Rode machines

Als mijn vader vroeger naar zijn werk ging, hoefde hij slechts twee deuren verder te gaan. Twee ooms van mij werkten er ook en twee werknemers. Een daarvan (noemde mij pippi langkous) ging elk jaar op vakantie naar Amerika. Ja echt. Naar Amerika. Daar was hij gewoon geweest. In Amerika was alles groot. Als bewijs daarvan stuurde hij eens een ansichtkaart met een foto waarop een trekker en aanhanger te zien waren met daarop een enorme maiskolf die groter was dan de hele kar. Het kaartje heeft lang op het prikbord gehangen en ik heb er vaak naar staan kijken.

Mijn vaders bedrijf was onderdeel van mijn leefomgeving toen ik opgroeide. Ik vond dat gewoon. Toch was het wel bijzonder. Elk jaar hadden we een trekkershow waar boeren uit de wijde omgeving op af kwamen. Mijn moeder en twee tantes zagen er tip top uit en zorgden voor de catering. Wij struinden er met neefjes en nichtjes rond, klommen in trekkers, keken of er nog ergens suikerklontjes te gappen waren. Toen we wat groter waren, hielpen we mee. Voor mijn ouders was het druk maar voor ons was het feest. Dat was in de jaren 80 en 90. De trekkers zijn sindsdien nogal gegroeid. Het bedrijf ook. Mijn broer heeft de zaak met zijn neef overgenomen.

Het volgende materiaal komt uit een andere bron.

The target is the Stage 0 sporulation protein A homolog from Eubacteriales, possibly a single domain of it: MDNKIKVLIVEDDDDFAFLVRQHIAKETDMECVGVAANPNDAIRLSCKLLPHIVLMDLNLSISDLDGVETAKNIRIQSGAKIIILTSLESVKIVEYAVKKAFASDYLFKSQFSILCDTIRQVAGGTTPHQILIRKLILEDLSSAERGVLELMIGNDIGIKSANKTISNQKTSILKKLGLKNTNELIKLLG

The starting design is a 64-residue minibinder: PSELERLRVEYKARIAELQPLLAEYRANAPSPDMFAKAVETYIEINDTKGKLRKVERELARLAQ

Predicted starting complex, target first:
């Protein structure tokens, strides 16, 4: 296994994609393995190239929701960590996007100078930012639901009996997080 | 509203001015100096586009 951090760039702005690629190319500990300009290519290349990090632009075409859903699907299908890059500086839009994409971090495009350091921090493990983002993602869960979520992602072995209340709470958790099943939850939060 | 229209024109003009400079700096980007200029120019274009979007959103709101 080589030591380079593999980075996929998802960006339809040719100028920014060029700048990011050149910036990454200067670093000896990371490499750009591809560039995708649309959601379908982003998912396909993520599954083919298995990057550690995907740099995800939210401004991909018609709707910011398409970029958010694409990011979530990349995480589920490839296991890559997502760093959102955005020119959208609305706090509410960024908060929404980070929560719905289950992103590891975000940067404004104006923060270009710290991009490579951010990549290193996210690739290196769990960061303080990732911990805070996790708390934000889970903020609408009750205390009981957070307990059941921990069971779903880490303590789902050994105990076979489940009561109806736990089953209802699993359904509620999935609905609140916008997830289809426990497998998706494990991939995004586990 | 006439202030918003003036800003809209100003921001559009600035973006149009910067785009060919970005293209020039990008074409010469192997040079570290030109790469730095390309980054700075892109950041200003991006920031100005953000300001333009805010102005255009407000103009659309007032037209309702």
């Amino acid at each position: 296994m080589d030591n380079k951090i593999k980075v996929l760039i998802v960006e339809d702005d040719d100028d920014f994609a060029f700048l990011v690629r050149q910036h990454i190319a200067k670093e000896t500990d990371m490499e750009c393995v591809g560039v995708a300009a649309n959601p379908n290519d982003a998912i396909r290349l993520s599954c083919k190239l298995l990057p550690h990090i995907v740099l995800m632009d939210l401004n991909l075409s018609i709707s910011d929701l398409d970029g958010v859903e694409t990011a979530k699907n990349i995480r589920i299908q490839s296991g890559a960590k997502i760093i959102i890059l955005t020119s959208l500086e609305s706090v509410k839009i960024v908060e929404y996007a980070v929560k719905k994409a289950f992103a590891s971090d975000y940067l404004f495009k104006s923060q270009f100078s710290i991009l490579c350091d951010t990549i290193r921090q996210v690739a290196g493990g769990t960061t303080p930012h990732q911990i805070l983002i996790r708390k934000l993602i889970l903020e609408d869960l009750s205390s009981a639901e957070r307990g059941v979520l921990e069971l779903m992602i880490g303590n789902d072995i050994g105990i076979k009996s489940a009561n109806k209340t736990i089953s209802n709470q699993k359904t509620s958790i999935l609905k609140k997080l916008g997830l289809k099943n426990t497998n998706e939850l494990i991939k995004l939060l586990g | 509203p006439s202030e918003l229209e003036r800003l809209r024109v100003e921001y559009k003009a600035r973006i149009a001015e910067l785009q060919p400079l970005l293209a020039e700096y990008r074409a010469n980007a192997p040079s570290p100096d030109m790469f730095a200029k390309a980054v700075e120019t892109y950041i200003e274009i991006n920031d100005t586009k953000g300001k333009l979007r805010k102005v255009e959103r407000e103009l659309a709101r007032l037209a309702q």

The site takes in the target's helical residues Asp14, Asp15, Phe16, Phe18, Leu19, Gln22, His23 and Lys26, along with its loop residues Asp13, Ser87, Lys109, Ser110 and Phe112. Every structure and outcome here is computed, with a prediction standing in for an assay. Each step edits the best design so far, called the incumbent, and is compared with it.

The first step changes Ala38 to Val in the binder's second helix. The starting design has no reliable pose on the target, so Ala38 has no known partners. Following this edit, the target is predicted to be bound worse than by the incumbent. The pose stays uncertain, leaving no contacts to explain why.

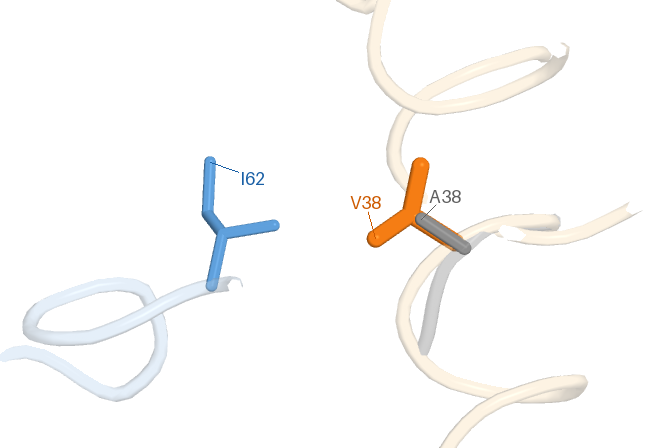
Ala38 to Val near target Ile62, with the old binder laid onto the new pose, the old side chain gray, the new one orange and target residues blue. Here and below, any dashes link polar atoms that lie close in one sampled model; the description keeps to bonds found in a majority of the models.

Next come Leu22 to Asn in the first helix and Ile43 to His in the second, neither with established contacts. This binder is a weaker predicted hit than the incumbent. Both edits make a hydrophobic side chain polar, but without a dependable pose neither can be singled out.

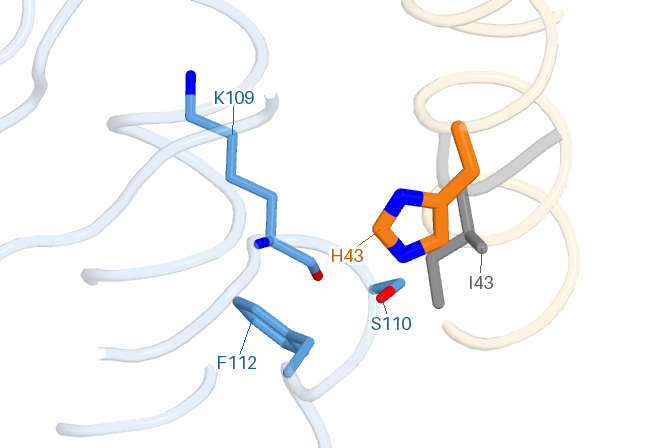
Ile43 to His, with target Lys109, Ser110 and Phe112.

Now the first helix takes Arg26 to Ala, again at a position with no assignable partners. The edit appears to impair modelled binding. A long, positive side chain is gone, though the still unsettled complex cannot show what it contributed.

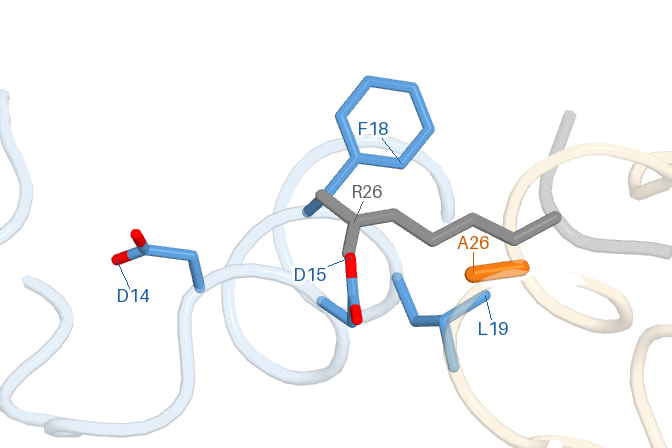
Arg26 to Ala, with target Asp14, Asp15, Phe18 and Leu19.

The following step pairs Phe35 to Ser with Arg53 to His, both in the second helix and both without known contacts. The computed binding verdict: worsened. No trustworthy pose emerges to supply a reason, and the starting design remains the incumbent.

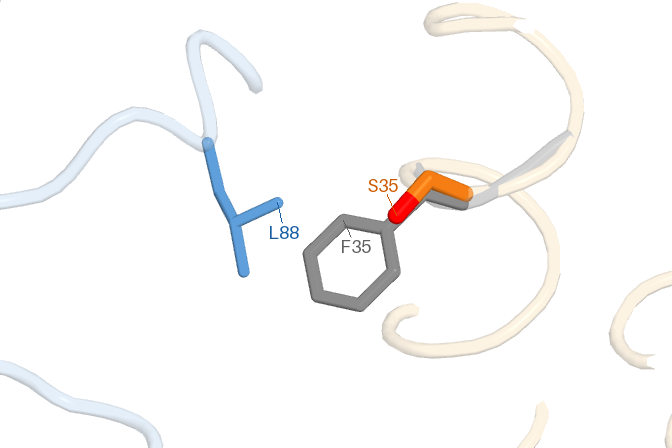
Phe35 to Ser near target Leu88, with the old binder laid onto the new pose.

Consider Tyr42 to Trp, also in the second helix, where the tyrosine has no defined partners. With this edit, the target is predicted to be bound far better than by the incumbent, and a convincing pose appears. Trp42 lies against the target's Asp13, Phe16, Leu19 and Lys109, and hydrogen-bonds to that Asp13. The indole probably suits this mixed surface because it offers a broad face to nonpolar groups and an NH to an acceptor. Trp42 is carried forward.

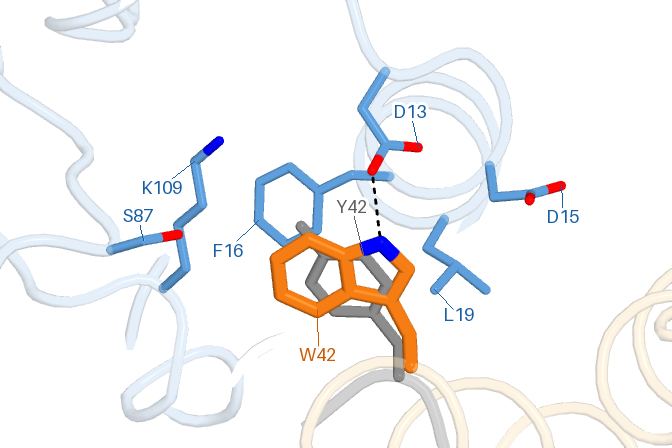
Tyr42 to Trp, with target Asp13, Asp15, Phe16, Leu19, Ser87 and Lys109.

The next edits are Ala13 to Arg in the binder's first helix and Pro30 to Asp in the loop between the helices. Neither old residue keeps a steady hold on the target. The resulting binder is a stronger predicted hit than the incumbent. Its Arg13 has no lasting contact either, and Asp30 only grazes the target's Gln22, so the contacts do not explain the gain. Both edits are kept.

Onlangs openden ze een spiksplinternieuw pand. Met een show waarin de geschiedenis van de landbouwmechanisatie voorbijkwam. De vertrouwde geur van nieuwe glimmende machines maar op grotere schaal. Honderden mensen die kwamen kijken, kletsen, koffiedrinken en bewonderen. Vele bekende gezichten die jaren geleden ook al kwamen. Ook de man van de ansichtkaart. Dat is wel de waarde van het MKB. Natuurlijk moet er geld verdiend worden maar het is ook persoonlijk. De dienstverlening reikt ver. Het is een gemeenschap van mensen die erbij betrokken zijn. Ik dus ook op afstand. Het maakte me blij om te zien hoe hun inspanningen gezegend zijn door de jaren heen.